Task instructions → Reproduce the listing below exactly. Pictures do not belong in the copy.

<<<<

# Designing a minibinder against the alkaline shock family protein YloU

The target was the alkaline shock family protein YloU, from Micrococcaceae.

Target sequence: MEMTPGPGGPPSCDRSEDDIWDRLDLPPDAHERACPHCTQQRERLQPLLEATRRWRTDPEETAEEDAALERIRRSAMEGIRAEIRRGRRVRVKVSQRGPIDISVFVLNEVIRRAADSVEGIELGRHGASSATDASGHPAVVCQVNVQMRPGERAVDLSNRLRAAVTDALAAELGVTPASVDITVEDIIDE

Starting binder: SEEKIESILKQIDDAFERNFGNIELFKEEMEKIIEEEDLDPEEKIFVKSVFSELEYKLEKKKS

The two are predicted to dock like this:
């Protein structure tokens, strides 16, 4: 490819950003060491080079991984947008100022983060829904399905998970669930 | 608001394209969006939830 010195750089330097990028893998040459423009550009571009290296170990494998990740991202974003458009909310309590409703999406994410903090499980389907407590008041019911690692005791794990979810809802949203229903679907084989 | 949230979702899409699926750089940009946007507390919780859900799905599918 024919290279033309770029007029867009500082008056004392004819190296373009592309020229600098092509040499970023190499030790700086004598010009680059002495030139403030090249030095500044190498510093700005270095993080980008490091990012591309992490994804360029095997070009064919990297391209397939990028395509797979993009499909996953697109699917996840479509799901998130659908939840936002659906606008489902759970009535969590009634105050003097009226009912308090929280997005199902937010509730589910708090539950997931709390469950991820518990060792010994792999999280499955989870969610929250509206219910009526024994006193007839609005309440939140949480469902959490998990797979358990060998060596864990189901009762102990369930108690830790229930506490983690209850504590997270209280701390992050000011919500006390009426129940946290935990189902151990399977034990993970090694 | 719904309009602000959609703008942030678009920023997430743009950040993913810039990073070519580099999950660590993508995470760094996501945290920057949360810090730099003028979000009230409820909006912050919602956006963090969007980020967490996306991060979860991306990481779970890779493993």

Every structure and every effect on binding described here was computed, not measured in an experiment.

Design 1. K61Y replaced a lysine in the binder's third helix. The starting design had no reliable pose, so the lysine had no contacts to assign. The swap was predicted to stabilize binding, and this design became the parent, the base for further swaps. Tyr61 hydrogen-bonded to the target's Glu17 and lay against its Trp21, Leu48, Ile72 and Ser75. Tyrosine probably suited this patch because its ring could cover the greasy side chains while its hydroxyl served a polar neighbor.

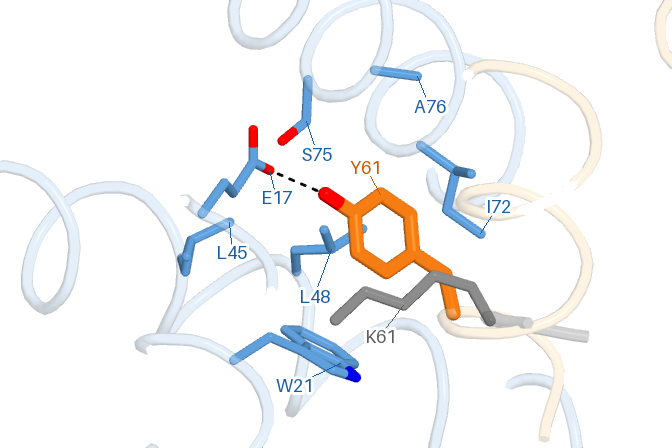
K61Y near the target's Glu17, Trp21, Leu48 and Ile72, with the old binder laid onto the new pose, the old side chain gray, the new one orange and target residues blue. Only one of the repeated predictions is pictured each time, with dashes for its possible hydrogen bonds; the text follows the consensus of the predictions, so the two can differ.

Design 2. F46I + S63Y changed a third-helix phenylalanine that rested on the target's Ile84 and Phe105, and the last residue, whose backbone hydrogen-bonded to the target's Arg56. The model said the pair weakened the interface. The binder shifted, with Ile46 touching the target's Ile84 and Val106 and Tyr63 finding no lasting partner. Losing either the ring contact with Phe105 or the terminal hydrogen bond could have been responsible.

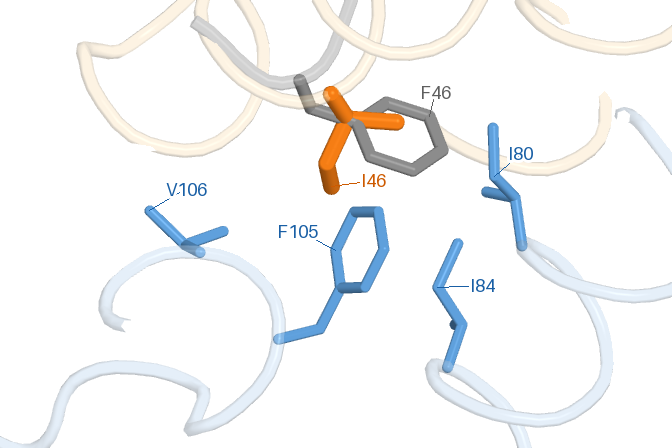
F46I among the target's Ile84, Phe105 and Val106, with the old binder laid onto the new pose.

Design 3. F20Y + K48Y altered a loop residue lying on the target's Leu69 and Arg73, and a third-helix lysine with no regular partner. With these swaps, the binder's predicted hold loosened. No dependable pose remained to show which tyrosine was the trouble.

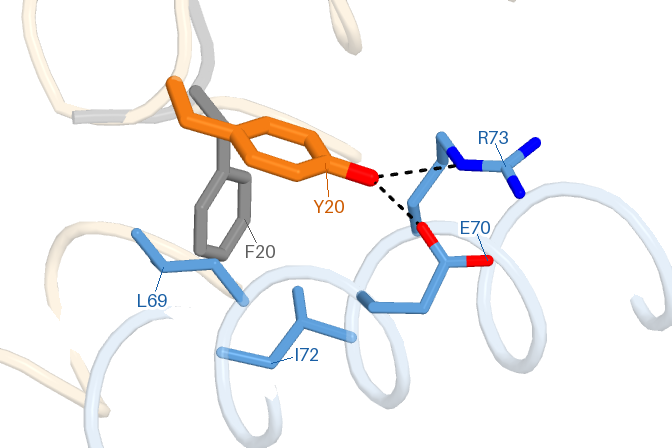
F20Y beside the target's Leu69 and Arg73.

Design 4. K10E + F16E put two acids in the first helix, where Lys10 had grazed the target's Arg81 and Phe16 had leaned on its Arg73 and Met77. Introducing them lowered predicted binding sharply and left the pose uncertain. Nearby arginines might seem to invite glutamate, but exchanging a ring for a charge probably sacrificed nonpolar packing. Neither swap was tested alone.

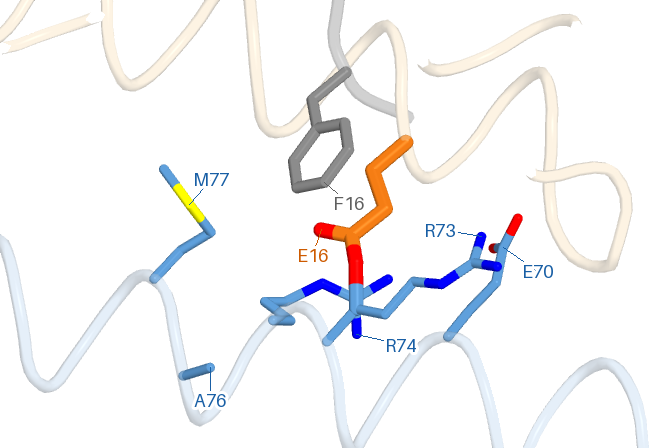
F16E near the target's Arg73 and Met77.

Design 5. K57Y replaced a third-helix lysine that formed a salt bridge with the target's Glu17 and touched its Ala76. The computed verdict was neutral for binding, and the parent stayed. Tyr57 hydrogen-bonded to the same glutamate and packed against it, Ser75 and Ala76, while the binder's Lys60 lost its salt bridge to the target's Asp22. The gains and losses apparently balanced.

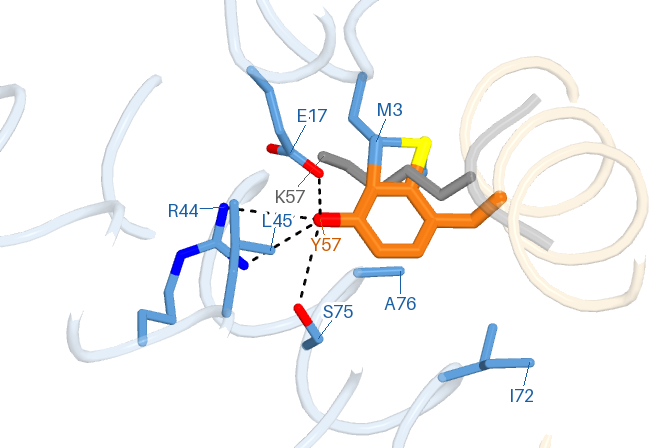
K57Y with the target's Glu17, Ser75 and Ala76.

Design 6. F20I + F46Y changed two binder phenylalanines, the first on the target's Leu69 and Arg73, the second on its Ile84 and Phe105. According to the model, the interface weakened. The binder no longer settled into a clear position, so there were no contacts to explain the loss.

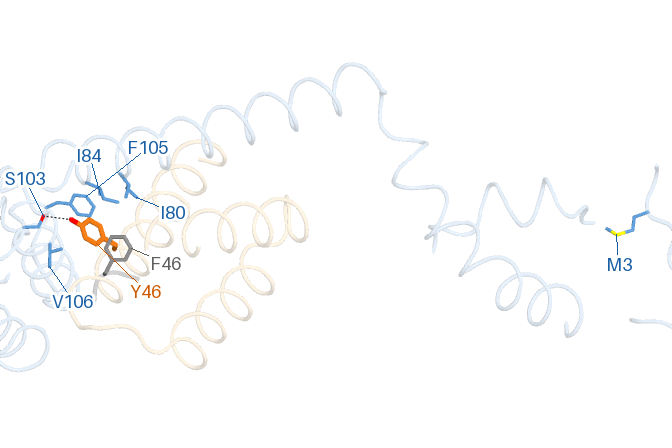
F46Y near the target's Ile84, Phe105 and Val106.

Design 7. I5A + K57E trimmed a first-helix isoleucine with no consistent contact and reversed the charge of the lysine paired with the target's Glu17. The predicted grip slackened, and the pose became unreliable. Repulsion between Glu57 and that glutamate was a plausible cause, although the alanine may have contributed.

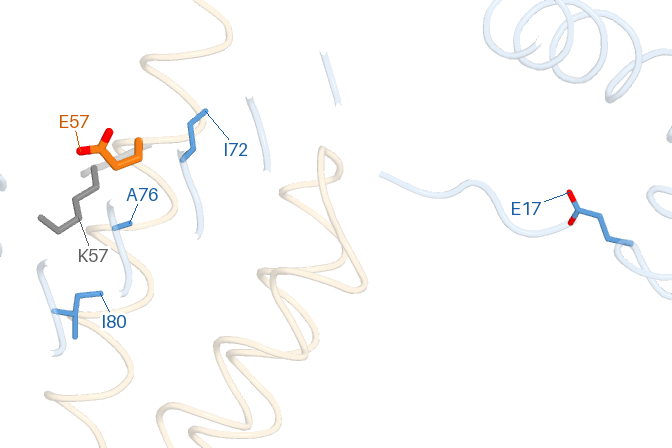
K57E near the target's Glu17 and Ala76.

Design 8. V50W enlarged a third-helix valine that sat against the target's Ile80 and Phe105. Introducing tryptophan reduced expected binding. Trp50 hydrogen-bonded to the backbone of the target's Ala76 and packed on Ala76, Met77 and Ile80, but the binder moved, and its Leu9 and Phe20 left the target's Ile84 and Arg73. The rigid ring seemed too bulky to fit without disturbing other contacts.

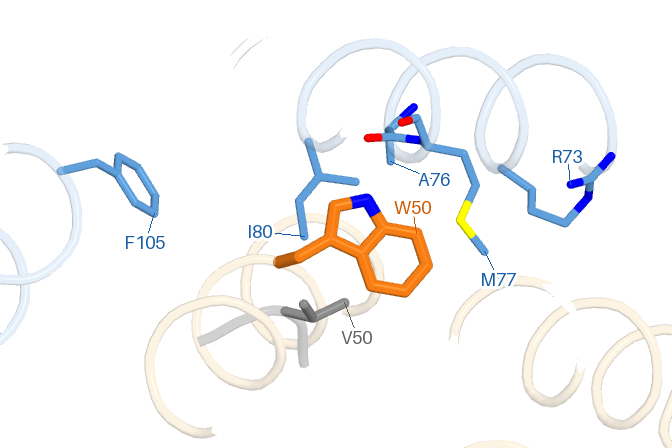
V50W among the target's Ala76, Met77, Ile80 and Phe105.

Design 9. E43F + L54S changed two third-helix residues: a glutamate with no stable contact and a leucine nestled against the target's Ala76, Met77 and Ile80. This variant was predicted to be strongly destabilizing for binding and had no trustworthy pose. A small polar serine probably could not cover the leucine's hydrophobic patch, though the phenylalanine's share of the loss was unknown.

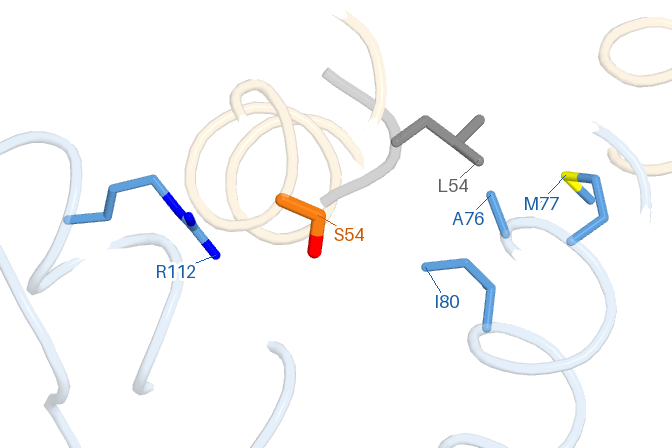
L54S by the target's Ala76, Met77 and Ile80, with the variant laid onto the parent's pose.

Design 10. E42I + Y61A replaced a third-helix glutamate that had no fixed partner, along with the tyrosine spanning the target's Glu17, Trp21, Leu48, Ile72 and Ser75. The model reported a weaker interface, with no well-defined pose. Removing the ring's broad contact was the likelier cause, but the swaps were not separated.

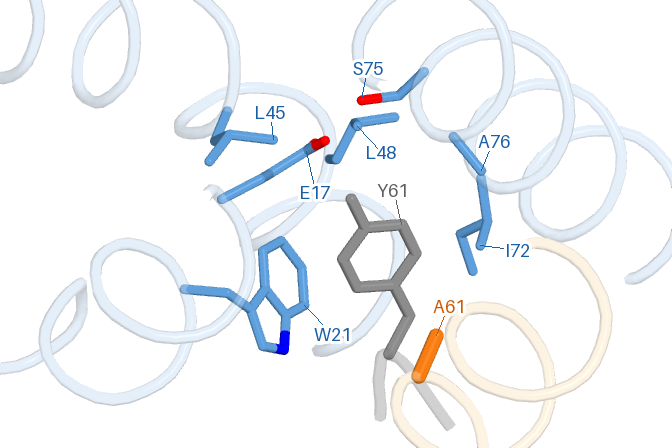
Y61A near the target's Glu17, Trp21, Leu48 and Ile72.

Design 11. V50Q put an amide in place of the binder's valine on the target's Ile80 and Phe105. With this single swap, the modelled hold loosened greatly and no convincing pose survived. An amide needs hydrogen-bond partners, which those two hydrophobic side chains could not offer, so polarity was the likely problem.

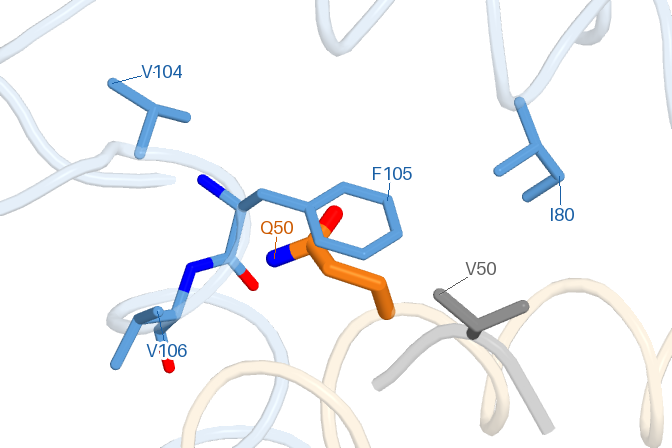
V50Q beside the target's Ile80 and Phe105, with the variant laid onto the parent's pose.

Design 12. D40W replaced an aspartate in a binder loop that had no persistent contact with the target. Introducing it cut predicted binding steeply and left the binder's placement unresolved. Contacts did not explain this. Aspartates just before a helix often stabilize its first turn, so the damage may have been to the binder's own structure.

>>>>

Reply to the exercise →
# Designing a minibinder against the alkaline shock family protein YloU

The target was the alkaline shock family protein YloU, from Micrococcaceae.

Target sequence: MEMTPGPGGPPSCDRSEDDIWDRLDLPPDAHERACPHCTQQRERLQPLLEATRRWRTDPEETAEEDAALERIRRSAMEGIRAEIRRGRRVRVKVSQRGPIDISVFVLNEVIRRAADSVEGIELGRHGASSATDASGHPAVVCQVNVQMRPGERAVDLSNRLRAAVTDALAAELGVTPASVDITVEDIIDE

Starting binder: SEEKIESILKQIDDAFERNFGNIELFKEEMEKIIEEEDLDPEEKIFVKSVFSELEYKLEKKKS

The two are predicted to dock like this:
């Protein structure tokens, strides 16, 4: 490819950003060491080079991984947008100022983060829904399905998970669930 | 608001394209969006939830 010195750089330097990028893998040459423009550009571009290296170990494998990740991202974003458009909310309590409703999406994410903090499980389907407590008041019911690692005791794990979810809802949203229903679907084989 | 949230979702899409699926750089940009946007507390919780859900799905599918 024919290279033309770029007029867009500082008056004392004819190296373009592309020229600098092509040499970023190499030790700086004598010009680059002495030139403030090249030095500044190498510093700005270095993080980008490091990012591309992490994804360029095997070009064919990297391209397939990028395509797979993009499909996953697109699917996840479509799901998130659908939840936002659906606008489902759970009535969590009634105050003097009226009912308090929280997005199902937010509730589910708090539950997931709390469950991820518990060792010994792999999280499955989870969610929250509206219910009526024994006193007839609005309440939140949480469902959490998990797979358990060998060596864990189901009762102990369930108690830790229930506490983690209850504590997270209280701390992050000011919500006390009426129940946290935990189902151990399977034990993970090694 | 719904309009602000959609703008942030678009920023997430743009950040993913810039990073070519580099999950660590993508995470760094996501945290920057949360810090730099003028979000009230409820909006912050919602956006963090969007980020967490996306991060979860991306990481779970890779493993």

Every structure and every effect on binding described here was computed, not measured in an experiment.

Design 1. K61Y replaced a lysine in the binder's third helix. The starting design had no reliable pose, so the lysine had no contacts to assign. The swap was predicted to stabilize binding, and this design became the parent, the base for further swaps. Tyr61 hydrogen-bonded to the target's Glu17 and lay against its Trp21, Leu48, Ile72 and Ser75. Tyrosine probably suited this patch because its ring could cover the greasy side chains while its hydroxyl served a polar neighbor.

K61Y near the target's Glu17, Trp21, Leu48 and Ile72, with the old binder laid onto the new pose, the old side chain gray, the new one orange and target residues blue. Only one of the repeated predictions is pictured each time, with dashes for its possible hydrogen bonds; the text follows the consensus of the predictions, so the two can differ.

Design 2. F46I + S63Y changed a third-helix phenylalanine that rested on the target's Ile84 and Phe105, and the last residue, whose backbone hydrogen-bonded to the target's Arg56. The model said the pair weakened the interface. The binder shifted, with Ile46 touching the target's Ile84 and Val106 and Tyr63 finding no lasting partner. Losing either the ring contact with Phe105 or the terminal hydrogen bond could have been responsible.

F46I among the target's Ile84, Phe105 and Val106, with the old binder laid onto the new pose.

Design 3. F20Y + K48Y altered a loop residue lying on the target's Leu69 and Arg73, and a third-helix lysine with no regular partner. With these swaps, the binder's predicted hold loosened. No dependable pose remained to show which tyrosine was the trouble.

F20Y beside the target's Leu69 and Arg73.

Design 4. K10E + F16E put two acids in the first helix, where Lys10 had grazed the target's Arg81 and Phe16 had leaned on its Arg73 and Met77. Introducing them lowered predicted binding sharply and left the pose uncertain. Nearby arginines might seem to invite glutamate, but exchanging a ring for a charge probably sacrificed nonpolar packing. Neither swap was tested alone.

F16E near the target's Arg73 and Met77.

Design 5. K57Y replaced a third-helix lysine that formed a salt bridge with the target's Glu17 and touched its Ala76. The computed verdict was neutral for binding, and the parent stayed. Tyr57 hydrogen-bonded to the same glutamate and packed against it, Ser75 and Ala76, while the binder's Lys60 lost its salt bridge to the target's Asp22. The gains and losses apparently balanced.

K57Y with the target's Glu17, Ser75 and Ala76.

Design 6. F20I + F46Y changed two binder phenylalanines, the first on the target's Leu69 and Arg73, the second on its Ile84 and Phe105. According to the model, the interface weakened. The binder no longer settled into a clear position, so there were no contacts to explain the loss.

F46Y near the target's Ile84, Phe105 and Val106.

Design 7. I5A + K57E trimmed a first-helix isoleucine with no consistent contact and reversed the charge of the lysine paired with the target's Glu17. The predicted grip slackened, and the pose became unreliable. Repulsion between Glu57 and that glutamate was a plausible cause, although the alanine may have contributed.

K57E near the target's Glu17 and Ala76.

Design 8. V50W enlarged a third-helix valine that sat against the target's Ile80 and Phe105. Introducing tryptophan reduced expected binding. Trp50 hydrogen-bonded to the backbone of the target's Ala76 and packed on Ala76, Met77 and Ile80, but the binder moved, and its Leu9 and Phe20 left the target's Ile84 and Arg73. The rigid ring seemed too bulky to fit without disturbing other contacts.

V50W among the target's Ala76, Met77, Ile80 and Phe105.

Design 9. E43F + L54S changed two third-helix residues: a glutamate with no stable contact and a leucine nestled against the target's Ala76, Met77 and Ile80. This variant was predicted to be strongly destabilizing for binding and had no trustworthy pose. A small polar serine probably could not cover the leucine's hydrophobic patch, though the phenylalanine's share of the loss was unknown.

L54S by the target's Ala76, Met77 and Ile80, with the variant laid onto the parent's pose.

Design 10. E42I + Y61A replaced a third-helix glutamate that had no fixed partner, along with the tyrosine spanning the target's Glu17, Trp21, Leu48, Ile72 and Ser75. The model reported a weaker interface, with no well-defined pose. Removing the ring's broad contact was the likelier cause, but the swaps were not separated.

Y61A near the target's Glu17, Trp21, Leu48 and Ile72.

Design 11. V50Q put an amide in place of the binder's valine on the target's Ile80 and Phe105. With this single swap, the modelled hold loosened greatly and no convincing pose survived. An amide needs hydrogen-bond partners, which those two hydrophobic side chains could not offer, so polarity was the likely problem.

V50Q beside the target's Ile80 and Phe105, with the variant laid onto the parent's pose.

Design 12. D40W replaced an aspartate in a binder loop that had no persistent contact with the target. Introducing it cut predicted binding steeply and left the binder's placement unresolved. Contacts did not explain this. Aspartates just before a helix often stabilize its first turn, so the damage may have been to the binder's own structure.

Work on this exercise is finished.